The Blame Game: Myth and Reality in Repo Man

Kat Reed is a Sophomore studying Secondary Mathematics Education and Religious Studies. The following blog post was written for REL 360: Popular Culture/Humanities.

Repo Man ,directed by Alex Cox, is a cult culture classic that follows the extremely unusual story of Otto, a punk teen, through his transition from a scattered part-time worker to repossessing cars for a repo agency. On a macro level, the film is used to exemplify the role that identity plays in relation to the existence and manipulation of myth in society. Along with these utilizations of myth and attitude come the cyclic allusions to the genre of apocalypse and its role in human life and religion.

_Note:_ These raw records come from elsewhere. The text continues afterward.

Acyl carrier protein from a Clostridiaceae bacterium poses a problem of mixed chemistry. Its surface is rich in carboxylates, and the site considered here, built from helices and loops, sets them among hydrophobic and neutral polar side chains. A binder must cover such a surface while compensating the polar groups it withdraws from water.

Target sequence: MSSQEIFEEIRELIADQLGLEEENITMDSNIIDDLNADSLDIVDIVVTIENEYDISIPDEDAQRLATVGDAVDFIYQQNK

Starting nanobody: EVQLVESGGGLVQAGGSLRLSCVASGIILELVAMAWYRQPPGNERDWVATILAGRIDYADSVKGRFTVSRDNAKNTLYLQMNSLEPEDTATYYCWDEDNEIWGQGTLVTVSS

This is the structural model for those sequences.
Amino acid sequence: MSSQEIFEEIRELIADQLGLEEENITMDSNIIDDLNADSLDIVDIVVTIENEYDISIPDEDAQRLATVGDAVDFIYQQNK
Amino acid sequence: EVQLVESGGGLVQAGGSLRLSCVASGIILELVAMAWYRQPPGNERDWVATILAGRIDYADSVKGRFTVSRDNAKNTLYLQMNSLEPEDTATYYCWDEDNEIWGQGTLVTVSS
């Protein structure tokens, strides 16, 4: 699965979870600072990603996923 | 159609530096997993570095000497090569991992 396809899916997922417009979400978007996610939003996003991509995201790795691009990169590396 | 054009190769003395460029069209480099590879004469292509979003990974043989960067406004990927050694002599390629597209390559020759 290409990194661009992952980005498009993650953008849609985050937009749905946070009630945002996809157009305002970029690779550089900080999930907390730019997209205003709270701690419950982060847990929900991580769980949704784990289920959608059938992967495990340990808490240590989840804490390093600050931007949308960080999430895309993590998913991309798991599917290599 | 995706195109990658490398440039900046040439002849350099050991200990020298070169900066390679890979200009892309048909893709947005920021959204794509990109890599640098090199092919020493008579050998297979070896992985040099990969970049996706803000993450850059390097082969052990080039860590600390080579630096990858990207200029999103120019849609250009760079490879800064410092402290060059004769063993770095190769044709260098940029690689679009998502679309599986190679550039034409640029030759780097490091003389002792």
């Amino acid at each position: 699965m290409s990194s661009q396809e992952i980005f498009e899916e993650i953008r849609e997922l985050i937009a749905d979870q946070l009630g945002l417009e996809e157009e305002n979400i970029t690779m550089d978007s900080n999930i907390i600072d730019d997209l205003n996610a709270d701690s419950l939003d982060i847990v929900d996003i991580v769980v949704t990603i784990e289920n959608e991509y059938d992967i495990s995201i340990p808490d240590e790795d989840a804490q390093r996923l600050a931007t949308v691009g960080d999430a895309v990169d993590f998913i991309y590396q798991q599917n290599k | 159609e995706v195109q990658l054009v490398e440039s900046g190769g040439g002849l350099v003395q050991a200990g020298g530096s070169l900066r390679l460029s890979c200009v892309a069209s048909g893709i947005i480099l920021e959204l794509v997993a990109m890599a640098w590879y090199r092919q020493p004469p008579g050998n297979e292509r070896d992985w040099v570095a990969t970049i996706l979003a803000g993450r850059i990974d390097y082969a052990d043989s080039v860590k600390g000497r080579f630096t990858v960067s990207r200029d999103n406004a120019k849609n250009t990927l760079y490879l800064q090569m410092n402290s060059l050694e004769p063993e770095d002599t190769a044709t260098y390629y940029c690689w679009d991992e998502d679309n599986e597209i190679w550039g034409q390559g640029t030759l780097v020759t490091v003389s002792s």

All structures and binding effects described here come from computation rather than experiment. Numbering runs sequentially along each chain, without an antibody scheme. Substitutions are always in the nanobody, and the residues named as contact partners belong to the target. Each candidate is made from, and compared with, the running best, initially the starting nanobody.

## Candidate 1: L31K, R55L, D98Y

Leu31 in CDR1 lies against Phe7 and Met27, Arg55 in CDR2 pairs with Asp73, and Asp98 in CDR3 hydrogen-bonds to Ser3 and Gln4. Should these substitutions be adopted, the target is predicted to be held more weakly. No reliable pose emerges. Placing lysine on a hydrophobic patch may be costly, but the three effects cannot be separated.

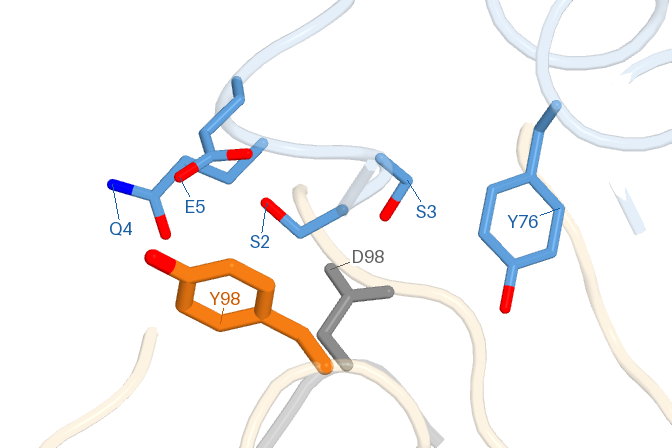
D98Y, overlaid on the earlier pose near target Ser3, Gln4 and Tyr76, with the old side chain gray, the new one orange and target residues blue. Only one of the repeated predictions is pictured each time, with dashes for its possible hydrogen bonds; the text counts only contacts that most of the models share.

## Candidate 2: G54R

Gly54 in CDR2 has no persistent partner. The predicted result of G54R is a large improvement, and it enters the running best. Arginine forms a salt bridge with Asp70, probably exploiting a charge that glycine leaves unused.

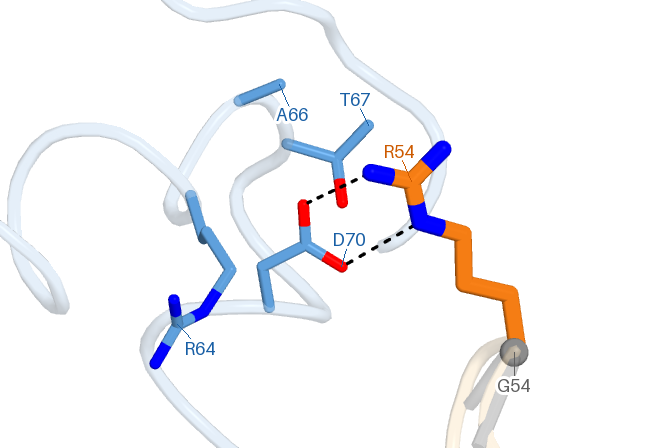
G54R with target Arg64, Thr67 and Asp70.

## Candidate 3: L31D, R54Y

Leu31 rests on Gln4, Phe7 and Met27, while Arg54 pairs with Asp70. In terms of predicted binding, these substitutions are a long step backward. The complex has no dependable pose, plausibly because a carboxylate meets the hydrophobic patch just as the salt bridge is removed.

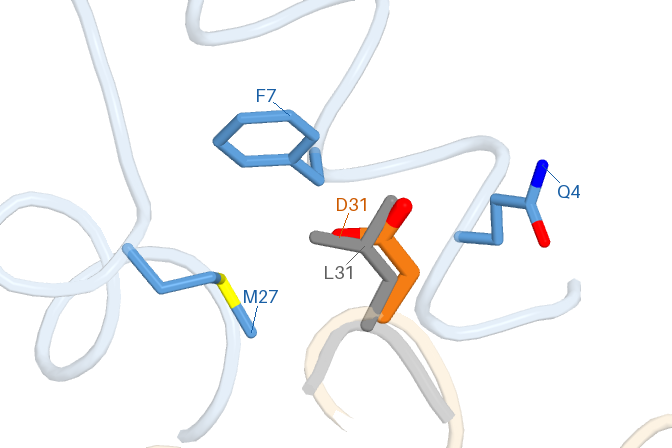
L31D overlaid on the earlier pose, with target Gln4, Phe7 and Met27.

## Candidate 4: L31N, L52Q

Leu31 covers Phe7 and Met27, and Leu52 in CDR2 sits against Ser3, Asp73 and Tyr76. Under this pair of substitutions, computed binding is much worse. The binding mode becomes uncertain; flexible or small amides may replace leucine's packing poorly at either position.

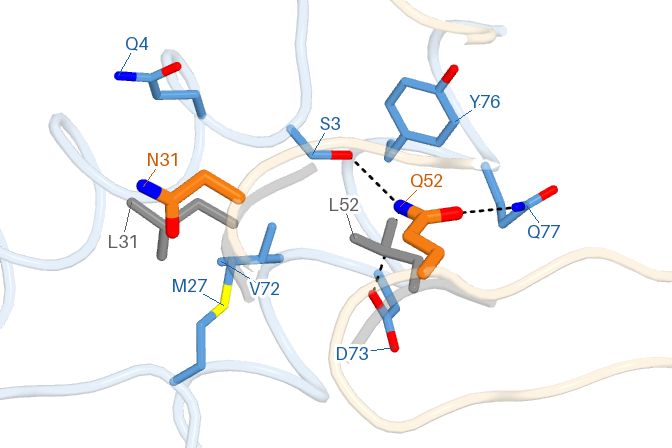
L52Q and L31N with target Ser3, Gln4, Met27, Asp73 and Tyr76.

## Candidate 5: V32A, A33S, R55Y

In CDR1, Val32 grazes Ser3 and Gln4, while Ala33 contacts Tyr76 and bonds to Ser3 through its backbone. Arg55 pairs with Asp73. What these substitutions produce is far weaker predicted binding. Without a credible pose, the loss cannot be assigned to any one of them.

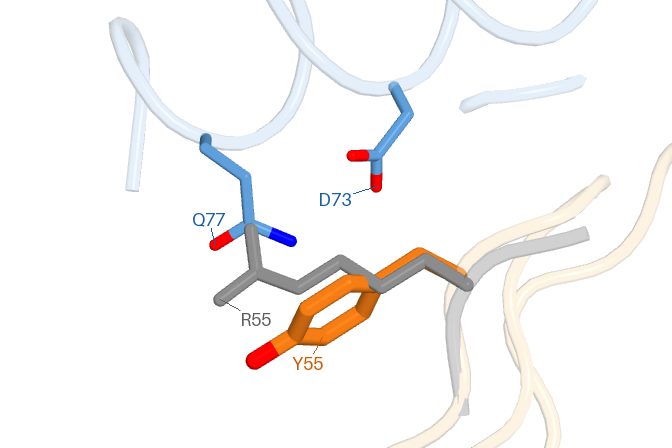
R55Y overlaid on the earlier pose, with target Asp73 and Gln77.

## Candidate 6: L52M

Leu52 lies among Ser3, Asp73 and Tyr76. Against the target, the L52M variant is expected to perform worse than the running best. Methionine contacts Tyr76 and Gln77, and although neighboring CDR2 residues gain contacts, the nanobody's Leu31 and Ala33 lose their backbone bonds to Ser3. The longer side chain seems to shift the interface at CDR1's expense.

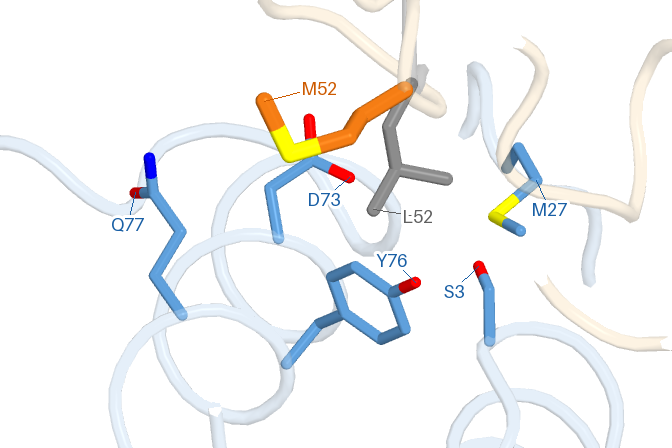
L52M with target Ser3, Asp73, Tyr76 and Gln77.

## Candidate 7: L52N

Upon watching the film, I found it somewhat similar to the book of Revelations. Much like the book itself, the movie was chaotic and hard to follow. Events don’t seem to make sense or align in coherence with one another but are meant to carry some significance. Also implied is the circular and repetitive movement of attitude shown by the punk teens of the suburbs. Otto and his friends were raised in the suburbs and rebel from them in their teen years, claiming to be fighting an oppressive power over their lives. In the beginning of the film, however, Otto still returns home and relies on his parents for money and Food (as every manufactured product is interestingly named after itself). In the later moments of the film, when Otto has broken free of the suburban style, he is considered divergent. An agency of all blonde professionals begin hunting down an “alien” car and the Repo Men involved with it. In a scene where Otto’s old friends, punk suburbians who have been robbing shops, meet the woman with the metal hand (the head of the agency hunting the car) the woman shows zero disturbance to the attitudes that the teens express. Building on this, the woman with the metal hand is not affronted by the punk attitude, perhaps suggesting that it, too, is a “normal” and expected aspect of society whereas peaceful coexistence of diversity is not. To me, this truly defined the members of the culture being ridiculed in the film. Because the teens are still within the social norm, due to the fact they would eventually return to the suburban lifestyle and despite that they break the law, they aren’t a threat in the eyes of the enforcers, the agency. This can be interpreted to mean that “normal” and “accepted” motives mean only to cover up or extinguish the creative and unique outlets available to those who are different, without necessarily attempting to be so. The agency represents those that give and take authority from myths to redefine and maintain social forms as suggested by Bruce Lincoln in his chapter “The Politics of Myth” of Discourse and the Construction of Society.

I suppose, recognizing my interests, I was focused a lot on the idea of bias and prejudice as I found it represented in the film. The agency set against Otto and the Repo Men and their connection to the glowing, “alien” car all had blonde hair or wore blonde wigs whereas the Repo Men were pointedly different, in both method and style, but were united by a code of respect and method between them. The message of the movie clearly speaks to the creators and audience, but goes even further as to suggest that individuality breaks the momentum of societal affiliation. I mention this last aspect as a gateway into Otto’s friends at the beginning of the movie. Otto says that Duke is just another white, suburban punk wannabe like him as he dies (and blames society for his existence).

The film concludes with Otto and the stick-out amongst the Repo-Men, Miller, riding away in the glowing car that no one else was able to touch. This final distinction shows me one more layer of social rings that conform to a definition. The Repo Men follow a code, the blonde agency look to cease individuality and push the suburban ideal, but Otto and Miller could never conform to either, becoming self-aware; mentally divergent.